Turns out the circuit in question runs about 110' from the shop panel to the receptacle. The original circuit that I re-tasked had been run with #10 wire. Add another 35' for my shore cord and adapter, a few feet here and there inside the coach, and then throw 30 amps of load at it, and, voila -- 11 volts of voltage drop across the circuit between the shop panel and my inverter. (Try this handy voltage drop calculator.) Shop voltage was around 117-118, which meant 106-107 volts aboard Odyssey. Of course, AC's draw a fixed amount of power, so if the voltage drops, current increases.
There's really no way to fix this -- I'm stuck with the 110' of #10 from the panel. I'm using a #6 shore cord and 15' of #10 adpator/extension to reach the outlet from the coach. I could beef up my 15' extension to #8 or #6, but the improvement would be minimal.
Fortunately, the SW4024 inverter allows us to set the amount of current we draw from the mains. As I type, I've got the input set at 25 amps, even though the two running air conditioners are drawing 28amps combined. That seems to be keeping the 30-amp breaker in the shop panel happy, and has the input voltage at the inverter at around 108-109 volts. The ACs are struggling at that voltage, but at least we're somewhat cool. When the ambient temperature drops, we'll drop one of the ACs and then the inverter can begin replenishing what it is now using from the batteries.
So there are some lessons learned here that I will pass along to other bus and RV folk:
- Carry the heaviest gauge shore cords and adaptors you can.

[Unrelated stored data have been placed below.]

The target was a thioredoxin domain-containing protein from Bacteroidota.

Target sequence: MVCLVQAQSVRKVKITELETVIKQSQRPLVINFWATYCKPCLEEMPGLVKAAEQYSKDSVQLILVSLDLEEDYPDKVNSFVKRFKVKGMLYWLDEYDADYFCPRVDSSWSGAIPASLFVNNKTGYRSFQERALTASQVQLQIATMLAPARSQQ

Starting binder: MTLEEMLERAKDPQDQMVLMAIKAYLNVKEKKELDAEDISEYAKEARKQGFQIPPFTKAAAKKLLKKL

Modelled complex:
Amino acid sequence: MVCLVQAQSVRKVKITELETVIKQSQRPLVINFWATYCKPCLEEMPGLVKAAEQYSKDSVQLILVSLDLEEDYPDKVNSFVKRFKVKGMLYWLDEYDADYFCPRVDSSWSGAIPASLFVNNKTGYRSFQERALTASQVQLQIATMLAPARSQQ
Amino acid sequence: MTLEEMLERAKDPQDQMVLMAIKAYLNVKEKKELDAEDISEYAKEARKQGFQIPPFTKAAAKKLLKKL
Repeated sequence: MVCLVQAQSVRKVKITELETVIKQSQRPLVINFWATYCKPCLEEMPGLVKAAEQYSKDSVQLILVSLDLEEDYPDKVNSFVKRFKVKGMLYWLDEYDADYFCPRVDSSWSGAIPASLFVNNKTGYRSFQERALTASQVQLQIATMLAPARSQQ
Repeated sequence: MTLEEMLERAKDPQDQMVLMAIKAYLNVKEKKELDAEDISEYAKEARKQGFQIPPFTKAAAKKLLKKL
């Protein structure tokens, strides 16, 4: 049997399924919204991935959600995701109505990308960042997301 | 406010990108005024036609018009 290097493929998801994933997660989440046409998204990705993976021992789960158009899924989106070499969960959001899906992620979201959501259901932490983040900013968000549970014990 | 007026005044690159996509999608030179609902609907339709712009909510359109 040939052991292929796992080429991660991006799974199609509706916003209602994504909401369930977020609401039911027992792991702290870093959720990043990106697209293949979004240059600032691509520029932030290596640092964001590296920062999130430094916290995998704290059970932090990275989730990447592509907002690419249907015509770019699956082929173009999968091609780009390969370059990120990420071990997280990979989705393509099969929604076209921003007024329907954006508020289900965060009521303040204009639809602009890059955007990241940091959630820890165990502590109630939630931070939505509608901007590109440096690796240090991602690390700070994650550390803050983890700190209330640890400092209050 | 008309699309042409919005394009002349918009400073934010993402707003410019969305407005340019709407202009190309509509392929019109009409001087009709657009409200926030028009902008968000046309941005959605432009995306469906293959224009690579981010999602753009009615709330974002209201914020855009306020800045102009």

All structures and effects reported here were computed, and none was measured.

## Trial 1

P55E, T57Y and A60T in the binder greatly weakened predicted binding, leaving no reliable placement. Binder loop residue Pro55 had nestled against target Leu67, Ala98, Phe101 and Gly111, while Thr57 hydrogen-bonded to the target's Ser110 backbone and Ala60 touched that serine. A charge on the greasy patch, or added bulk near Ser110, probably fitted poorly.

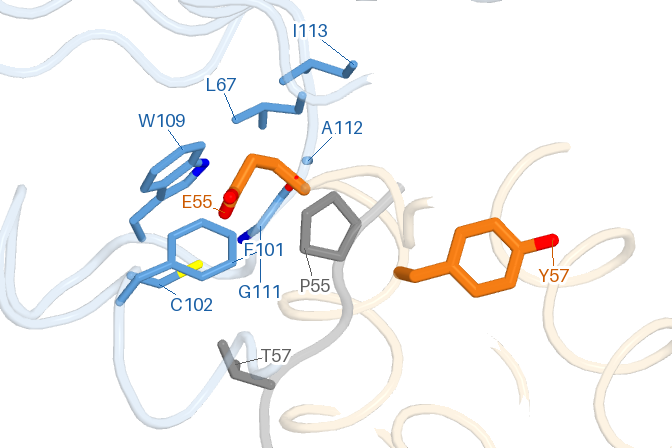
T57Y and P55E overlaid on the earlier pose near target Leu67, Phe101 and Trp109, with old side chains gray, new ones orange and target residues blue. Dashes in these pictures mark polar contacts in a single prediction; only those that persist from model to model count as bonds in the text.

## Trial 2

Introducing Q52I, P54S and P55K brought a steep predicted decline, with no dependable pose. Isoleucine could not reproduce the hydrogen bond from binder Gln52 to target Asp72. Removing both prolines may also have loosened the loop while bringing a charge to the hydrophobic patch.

- Two short lengths can be better than one long one.
- Having a variety of plugs on hand, along with a receptacle to mate with your shore cord and some wire to connect them, can get you out of a jam.
- (Drum roll) Don't underestimate the usefulness of a load-supporting inverter. I don't think we'd be getting any cooling at all without it.
We're looking forward to sleeping in past 0700 tomorrow -- there won't be anyone running air tools under our bedroom at that hour on Sunday.
Most of the discussion about amps, voltage, etc. for the shore power is fascinating Greek. Those of us without EE degrees need a lot of help. You're nominated to write "Shore Power For Dummies."